Мы идем с коляской через парк, Бьерн бросает:
– Хороший выбор!
Киваю, понимая, что он о муже.
У мамы на антресолях Бьерн оставляет кроссовки, палатку и спальный мешок – не хватает места в багаже. Я обещаю переслать ему их в Данию и провожаю до метро:
– Может, останешься? Переночуешь в гостиной, нам несложно.
– В хостеле переночую, – упрямо мотает головой.
– Ну, пока. Бывай!
– Пока, – наклоняется и целует меня в щеку. Я обнимаю его. Сын начинает реветь. Бьерн исчезает в толпе, а меня пронзает мысль, что нового адреса и телефона он не оставил.
Дина Вальнер
«Голод 91,1»
Город с моста казался сгустком огней, кое-где залитых чернилами. Машины истерично гудели – затор был такой, что никто не двигался. Все готовились к Новому году, суетились и нагружали улицы сильнее обычного. Гелла решила поехать в объезд, но оказалась в еще большей ловушке – девять вечера, а она, голодная и усталая, никак не могла добраться до дома.
Раздражение нарастало: Антон с утра не брал трубку, а последние два часа почему-то был вне зоны. Гелла ему уже раз десять позвонила. Хорошо, что, пока она тут застряла, дети у свекрови. А может, и не хорошо. В дни, когда Гелла оставалась дома одна, пустота и одиночество ощущались как-то уж очень явно.
Она опять набрала номер мужа – вне зоны. Со скуки покрутила ручку приемника – прозвучали последние аккорды незнакомой грустной песни, и эфир тут же наполнился волнующе пряным женским голосом:
– Доброй пятницы, голодные мои. С вами вновь Магдалена, и сегодня на волне 91,1 мы проведем еще один вечер, наслаждаясь вашими откровениями.
– Ур-ра! – закричала Гелла, – Я нашла! Нашла тебя!
Хоть что-то хорошее за день. Провокационную передачу «Голод» обсуждали все, а Гелла все никак не могла застать их поздние пятничные эфиры. Люди рассказывали в них такое! Просто выворачивали себя наизнанку. Девочки в офисе потом делились впечатлениями, и Гелла каждый раз оставалась в шоке от услышанного. И, надо же, неожиданно наткнулась на нужную волну – вот это удача!
– Сегодня вас ожидает сюрприз, – пообещал голос из магнитолы, – потому что с нами в студии потомственная ясновидящая и прорицательница Кассандра.
– Ого! Кассандра у них там какая-то, – фыркнула Гелла: в последнее время она стала говорить сама с собой.

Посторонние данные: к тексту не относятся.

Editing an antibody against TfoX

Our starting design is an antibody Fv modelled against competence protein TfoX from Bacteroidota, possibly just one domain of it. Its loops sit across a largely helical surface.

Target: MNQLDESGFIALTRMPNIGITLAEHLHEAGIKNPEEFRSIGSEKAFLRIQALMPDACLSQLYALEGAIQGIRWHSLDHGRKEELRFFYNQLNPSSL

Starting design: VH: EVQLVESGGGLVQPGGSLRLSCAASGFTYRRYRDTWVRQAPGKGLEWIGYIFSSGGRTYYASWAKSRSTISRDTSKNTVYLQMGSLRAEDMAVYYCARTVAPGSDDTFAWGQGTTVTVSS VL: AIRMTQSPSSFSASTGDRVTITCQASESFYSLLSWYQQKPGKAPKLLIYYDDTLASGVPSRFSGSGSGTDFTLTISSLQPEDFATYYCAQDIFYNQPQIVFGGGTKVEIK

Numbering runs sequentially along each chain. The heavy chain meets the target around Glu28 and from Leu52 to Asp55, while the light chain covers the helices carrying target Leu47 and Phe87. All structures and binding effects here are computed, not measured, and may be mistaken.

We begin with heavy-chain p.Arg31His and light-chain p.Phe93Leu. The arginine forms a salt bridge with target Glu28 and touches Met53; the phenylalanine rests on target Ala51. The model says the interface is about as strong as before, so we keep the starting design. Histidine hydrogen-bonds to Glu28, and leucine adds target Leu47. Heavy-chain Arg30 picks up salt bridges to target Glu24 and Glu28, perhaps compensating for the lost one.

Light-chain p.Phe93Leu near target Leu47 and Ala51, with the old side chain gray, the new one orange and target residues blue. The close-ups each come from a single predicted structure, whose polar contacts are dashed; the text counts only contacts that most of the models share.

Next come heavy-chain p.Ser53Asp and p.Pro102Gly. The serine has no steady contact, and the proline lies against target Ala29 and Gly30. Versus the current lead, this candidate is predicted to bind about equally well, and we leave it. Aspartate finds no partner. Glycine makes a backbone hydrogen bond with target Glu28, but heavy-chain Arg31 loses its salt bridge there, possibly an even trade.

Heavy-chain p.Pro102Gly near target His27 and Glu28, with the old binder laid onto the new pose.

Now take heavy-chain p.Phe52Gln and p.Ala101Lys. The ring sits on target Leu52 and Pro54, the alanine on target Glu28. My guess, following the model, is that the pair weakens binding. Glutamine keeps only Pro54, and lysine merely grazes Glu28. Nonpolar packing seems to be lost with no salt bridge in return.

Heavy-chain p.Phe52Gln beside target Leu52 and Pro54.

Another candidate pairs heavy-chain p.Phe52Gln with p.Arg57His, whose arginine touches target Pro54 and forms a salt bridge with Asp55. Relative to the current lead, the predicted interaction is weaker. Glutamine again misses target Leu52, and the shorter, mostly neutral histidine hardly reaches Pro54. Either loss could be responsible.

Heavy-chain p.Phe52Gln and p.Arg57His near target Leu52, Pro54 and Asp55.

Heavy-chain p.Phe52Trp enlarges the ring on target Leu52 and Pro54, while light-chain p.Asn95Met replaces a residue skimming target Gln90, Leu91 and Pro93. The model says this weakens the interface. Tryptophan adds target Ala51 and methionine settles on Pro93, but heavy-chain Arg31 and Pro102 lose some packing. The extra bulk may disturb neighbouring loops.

– Добрый вечер, – раздался густой мелодичный голос, и Гелла сразу представила грузную оперную диву в тюрбане и с массивными кольцами на холеных пальцах, но сексапильный голос диджея не дал додумать образ до конца:
– В канун католического Рождества наша радиостанция приготовила для вас нечто особенное. Мы готовы подарить вам исполнение самого смелого, самого сокровенного желания. Вам нужно только дозвониться к нам и честно признаться, какой же голод вас одолевает, чего вы хотите и от чего не можете отказаться. Итак, я жду ваших признаний, – последнюю фразу она произнесла с придыханием.
– А ты, наверное, девушка кролика Роджера? – прокомментировала томного диджея Гелла, но та ее, разумеется, не услышала и продолжила:
– У нас уже есть первый дозвонившийся, и это – Иван. Иван, поведайте: по чему изголодались лично вы?
Картавый мужчина принялся скучно мямлить что-то про одиночество, пока его не перебили:
– Голод, Иван. Какой голод вас мучает?